2DGS-Room: Seed-Guided 2D Gaussian Splatting with Geometric Constrains for High-Fidelity Indoor Scene Reconstruction

TL;DR

This work addresses indoor scene reconstruction by extending 2D Gaussian Splatting with a seed-guided mechanism that aligns Gaussian distributions to scene structure. It introduces adaptive seed growth/pruning, monocular depth and normal priors, and multi-view consistency to enforce geometric and photometric coherence across views. The approach achieves state-of-the-art surface reconstruction on ScanNet and ScanNet++ while offering substantial speed advantages over neural-volume methods. These advances yield clearer geometry in textureless regions and more reliable indoor scene reconstructions with practical implications for robotics, AR/VR, and visualization.

Abstract

The reconstruction of indoor scenes remains challenging due to the inherent complexity of spatial structures and the prevalence of textureless regions. Recent advancements in 3D Gaussian Splatting have improved novel view synthesis with accelerated processing but have yet to deliver comparable performance in surface reconstruction. In this paper, we introduce 2DGS-Room, a novel method leveraging 2D Gaussian Splatting for high-fidelity indoor scene reconstruction. Specifically, we employ a seed-guided mechanism to control the distribution of 2D Gaussians, with the density of seed points dynamically optimized through adaptive growth and pruning mechanisms. To further improve geometric accuracy, we incorporate monocular depth and normal priors to provide constraints for details and textureless regions respectively. Additionally, multi-view consistency constraints are employed to mitigate artifacts and further enhance reconstruction quality. Extensive experiments on ScanNet and ScanNet++ datasets demonstrate that our method achieves state-of-the-art performance in indoor scene reconstruction.

Figures (10)

• Figure 1: 2DGS-Room achieves high-fidelity geometric reconstructions for indoor scenes. We introduce seed points to guide the distribution of 2D Gaussians coupled with geometric constraints, leading to clearer structures and more accurate geometry.
• Figure 2: Overview of 2DGS-Room. Given multi-view posed images, we improve 2DGS to achieve high-fidelity geometric reconstruction for indoor scenes. (a) Starting from an SfM-derived point cloud, we generate a set of seed points through voxelization, establishing a stable foundation for guiding the distribution and density of 2D Gaussians. We further introduce an adaptive growth and pruning strategy to optimize seed points. (b) We incorporate depth and normal priors, addressing the challenges of detailed areas and textureless regions. (c) We introduce multi-view consistency constraints to further enhance the quality of the indoor scene reconstruction.
• Figure 3: Ground truth scene surface and Gaussian primitives distribution.
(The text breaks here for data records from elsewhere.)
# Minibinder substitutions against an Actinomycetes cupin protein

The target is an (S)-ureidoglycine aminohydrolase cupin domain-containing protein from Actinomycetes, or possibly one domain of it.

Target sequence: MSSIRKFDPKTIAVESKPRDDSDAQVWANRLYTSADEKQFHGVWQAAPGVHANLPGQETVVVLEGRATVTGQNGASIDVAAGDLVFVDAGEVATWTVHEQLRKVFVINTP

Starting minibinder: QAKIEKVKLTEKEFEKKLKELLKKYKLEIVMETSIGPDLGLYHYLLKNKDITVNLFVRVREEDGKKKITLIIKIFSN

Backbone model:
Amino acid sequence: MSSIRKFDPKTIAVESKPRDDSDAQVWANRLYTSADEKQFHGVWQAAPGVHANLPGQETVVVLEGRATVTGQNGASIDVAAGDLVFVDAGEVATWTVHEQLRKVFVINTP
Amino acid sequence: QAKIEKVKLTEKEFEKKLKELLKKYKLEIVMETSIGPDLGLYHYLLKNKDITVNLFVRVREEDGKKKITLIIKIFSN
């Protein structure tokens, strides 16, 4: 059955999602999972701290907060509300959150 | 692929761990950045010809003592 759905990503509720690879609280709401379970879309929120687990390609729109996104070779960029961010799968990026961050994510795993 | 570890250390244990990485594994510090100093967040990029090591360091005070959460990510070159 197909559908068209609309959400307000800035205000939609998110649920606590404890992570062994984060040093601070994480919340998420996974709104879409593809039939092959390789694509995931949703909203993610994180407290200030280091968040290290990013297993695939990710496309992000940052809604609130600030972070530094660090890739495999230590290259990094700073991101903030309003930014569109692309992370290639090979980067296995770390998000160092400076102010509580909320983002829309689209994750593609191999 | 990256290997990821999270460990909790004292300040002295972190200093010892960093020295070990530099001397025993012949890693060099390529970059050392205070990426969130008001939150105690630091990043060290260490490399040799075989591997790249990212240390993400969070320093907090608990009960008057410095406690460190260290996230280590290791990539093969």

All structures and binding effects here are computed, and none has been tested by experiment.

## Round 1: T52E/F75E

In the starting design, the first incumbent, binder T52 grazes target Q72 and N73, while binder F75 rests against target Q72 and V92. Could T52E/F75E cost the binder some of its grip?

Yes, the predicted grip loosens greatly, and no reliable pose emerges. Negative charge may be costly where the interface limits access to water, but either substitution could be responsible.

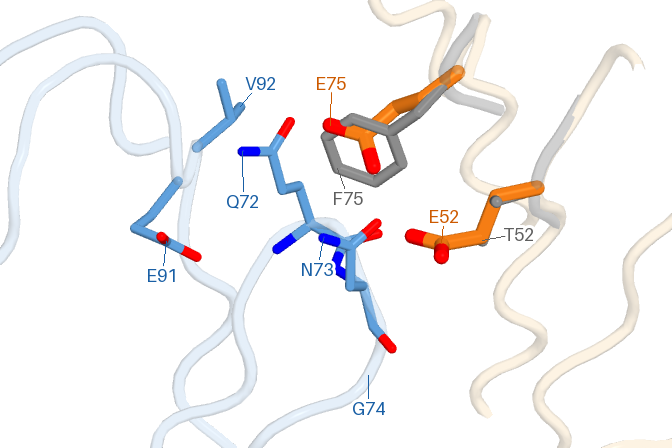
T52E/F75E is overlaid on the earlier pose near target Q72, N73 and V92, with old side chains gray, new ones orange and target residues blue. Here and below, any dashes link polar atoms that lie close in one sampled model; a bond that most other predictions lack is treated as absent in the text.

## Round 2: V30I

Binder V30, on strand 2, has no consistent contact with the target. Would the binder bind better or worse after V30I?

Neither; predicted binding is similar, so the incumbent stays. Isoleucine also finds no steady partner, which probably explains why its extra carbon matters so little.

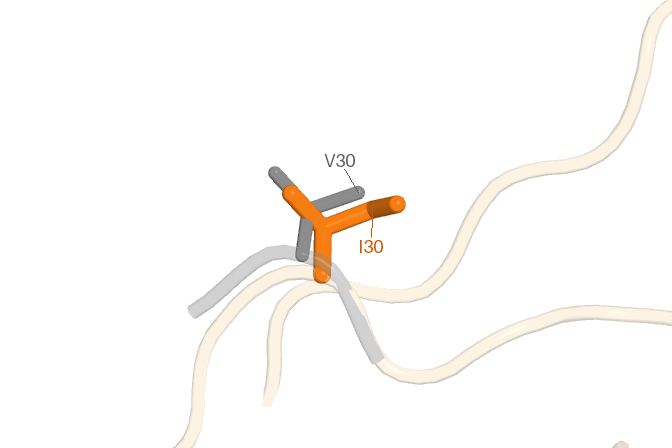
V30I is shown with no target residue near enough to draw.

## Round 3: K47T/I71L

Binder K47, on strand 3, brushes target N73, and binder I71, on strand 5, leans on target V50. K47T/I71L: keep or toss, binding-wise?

Compared with 3DGS and 2DGS, our method significantly reduces scattered floaters in the non-surface areas, benefitting from our designed structured geometric constraints.
• Figure 4: Qualitative reconstruction comparisons. For each indoor scene, the first row is the top view of the whole room, and the second row is the details of the masked region.
• Figure 5: Qualitative results of ablation study.